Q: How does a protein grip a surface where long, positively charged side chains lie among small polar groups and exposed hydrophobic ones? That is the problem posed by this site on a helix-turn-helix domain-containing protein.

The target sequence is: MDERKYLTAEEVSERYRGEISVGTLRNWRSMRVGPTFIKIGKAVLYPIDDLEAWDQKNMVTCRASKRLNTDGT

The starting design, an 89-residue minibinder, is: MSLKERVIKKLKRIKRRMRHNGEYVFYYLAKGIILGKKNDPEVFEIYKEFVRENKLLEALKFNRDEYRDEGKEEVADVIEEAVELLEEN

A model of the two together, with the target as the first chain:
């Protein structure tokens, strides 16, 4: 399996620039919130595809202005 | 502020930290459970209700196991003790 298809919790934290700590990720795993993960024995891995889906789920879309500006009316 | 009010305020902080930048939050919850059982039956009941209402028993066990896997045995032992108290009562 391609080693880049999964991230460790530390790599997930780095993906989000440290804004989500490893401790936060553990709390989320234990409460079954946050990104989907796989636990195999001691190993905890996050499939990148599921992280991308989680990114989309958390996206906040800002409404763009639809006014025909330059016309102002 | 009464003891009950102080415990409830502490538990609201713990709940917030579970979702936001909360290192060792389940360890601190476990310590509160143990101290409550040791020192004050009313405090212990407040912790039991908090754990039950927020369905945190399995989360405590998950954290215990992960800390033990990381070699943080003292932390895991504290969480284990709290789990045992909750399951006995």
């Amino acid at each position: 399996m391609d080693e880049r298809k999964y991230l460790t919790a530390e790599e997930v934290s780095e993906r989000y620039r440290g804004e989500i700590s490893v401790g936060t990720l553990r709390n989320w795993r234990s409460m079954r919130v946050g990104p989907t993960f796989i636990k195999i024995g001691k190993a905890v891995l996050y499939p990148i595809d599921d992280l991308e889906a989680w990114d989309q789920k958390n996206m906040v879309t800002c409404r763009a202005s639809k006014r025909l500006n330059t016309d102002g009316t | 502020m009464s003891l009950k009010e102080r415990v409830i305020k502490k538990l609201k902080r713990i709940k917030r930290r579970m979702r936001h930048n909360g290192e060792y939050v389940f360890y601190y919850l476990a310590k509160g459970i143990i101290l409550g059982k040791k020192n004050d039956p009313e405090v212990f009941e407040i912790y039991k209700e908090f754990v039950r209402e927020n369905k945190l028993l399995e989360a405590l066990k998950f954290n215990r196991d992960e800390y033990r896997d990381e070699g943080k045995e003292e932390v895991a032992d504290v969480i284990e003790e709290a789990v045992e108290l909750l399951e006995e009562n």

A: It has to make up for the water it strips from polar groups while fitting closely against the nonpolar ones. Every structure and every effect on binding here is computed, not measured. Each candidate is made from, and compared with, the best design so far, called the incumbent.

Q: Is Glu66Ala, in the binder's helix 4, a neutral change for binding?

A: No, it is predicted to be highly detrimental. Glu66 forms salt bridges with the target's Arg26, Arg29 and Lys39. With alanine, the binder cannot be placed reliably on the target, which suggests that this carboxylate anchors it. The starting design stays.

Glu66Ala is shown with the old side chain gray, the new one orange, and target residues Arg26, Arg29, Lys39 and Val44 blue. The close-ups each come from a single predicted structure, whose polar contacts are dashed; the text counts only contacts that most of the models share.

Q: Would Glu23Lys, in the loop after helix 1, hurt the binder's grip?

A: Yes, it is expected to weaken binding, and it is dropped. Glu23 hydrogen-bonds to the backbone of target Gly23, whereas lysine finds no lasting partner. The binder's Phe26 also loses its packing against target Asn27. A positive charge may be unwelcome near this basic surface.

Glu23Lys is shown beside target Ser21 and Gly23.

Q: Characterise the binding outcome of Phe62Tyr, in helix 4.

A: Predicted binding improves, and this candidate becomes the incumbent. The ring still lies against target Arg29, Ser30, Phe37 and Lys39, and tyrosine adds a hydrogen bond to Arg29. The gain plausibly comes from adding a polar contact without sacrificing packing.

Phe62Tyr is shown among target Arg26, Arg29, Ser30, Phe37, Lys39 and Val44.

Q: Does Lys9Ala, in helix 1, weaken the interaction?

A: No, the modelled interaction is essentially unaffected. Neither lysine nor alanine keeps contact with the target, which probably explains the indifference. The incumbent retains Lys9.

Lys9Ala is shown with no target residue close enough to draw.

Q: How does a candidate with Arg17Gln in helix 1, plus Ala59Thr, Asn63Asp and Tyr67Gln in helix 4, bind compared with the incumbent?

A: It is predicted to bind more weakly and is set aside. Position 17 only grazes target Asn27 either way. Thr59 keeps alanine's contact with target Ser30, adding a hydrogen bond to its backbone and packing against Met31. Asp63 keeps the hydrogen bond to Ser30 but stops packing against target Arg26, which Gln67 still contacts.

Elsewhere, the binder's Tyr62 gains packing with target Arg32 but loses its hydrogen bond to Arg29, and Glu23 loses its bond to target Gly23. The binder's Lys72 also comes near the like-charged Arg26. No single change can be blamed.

:::

= WHAT TO DO =
The line with "A: It is predicted", the last line of the data above, and every line between them should be duplicated exactly, with nothing else.

= SOLUTION FOR THIS EXERCISE =
A: It is predicted to bind more weakly and is set aside. Position 17 only grazes target Asn27 either way. Thr59 keeps alanine's contact with target Ser30, adding a hydrogen bond to its backbone and packing against Met31. Asp63 keeps the hydrogen bond to Ser30 but stops packing against target Arg26, which Gln67 still contacts.

Elsewhere, the binder's Tyr62 gains packing with target Arg32 but loses its hydrogen bond to Arg29, and Glu23 loses its bond to target Gly23. The binder's Lys72 also comes near the like-charged Arg26. No single change can be blamed.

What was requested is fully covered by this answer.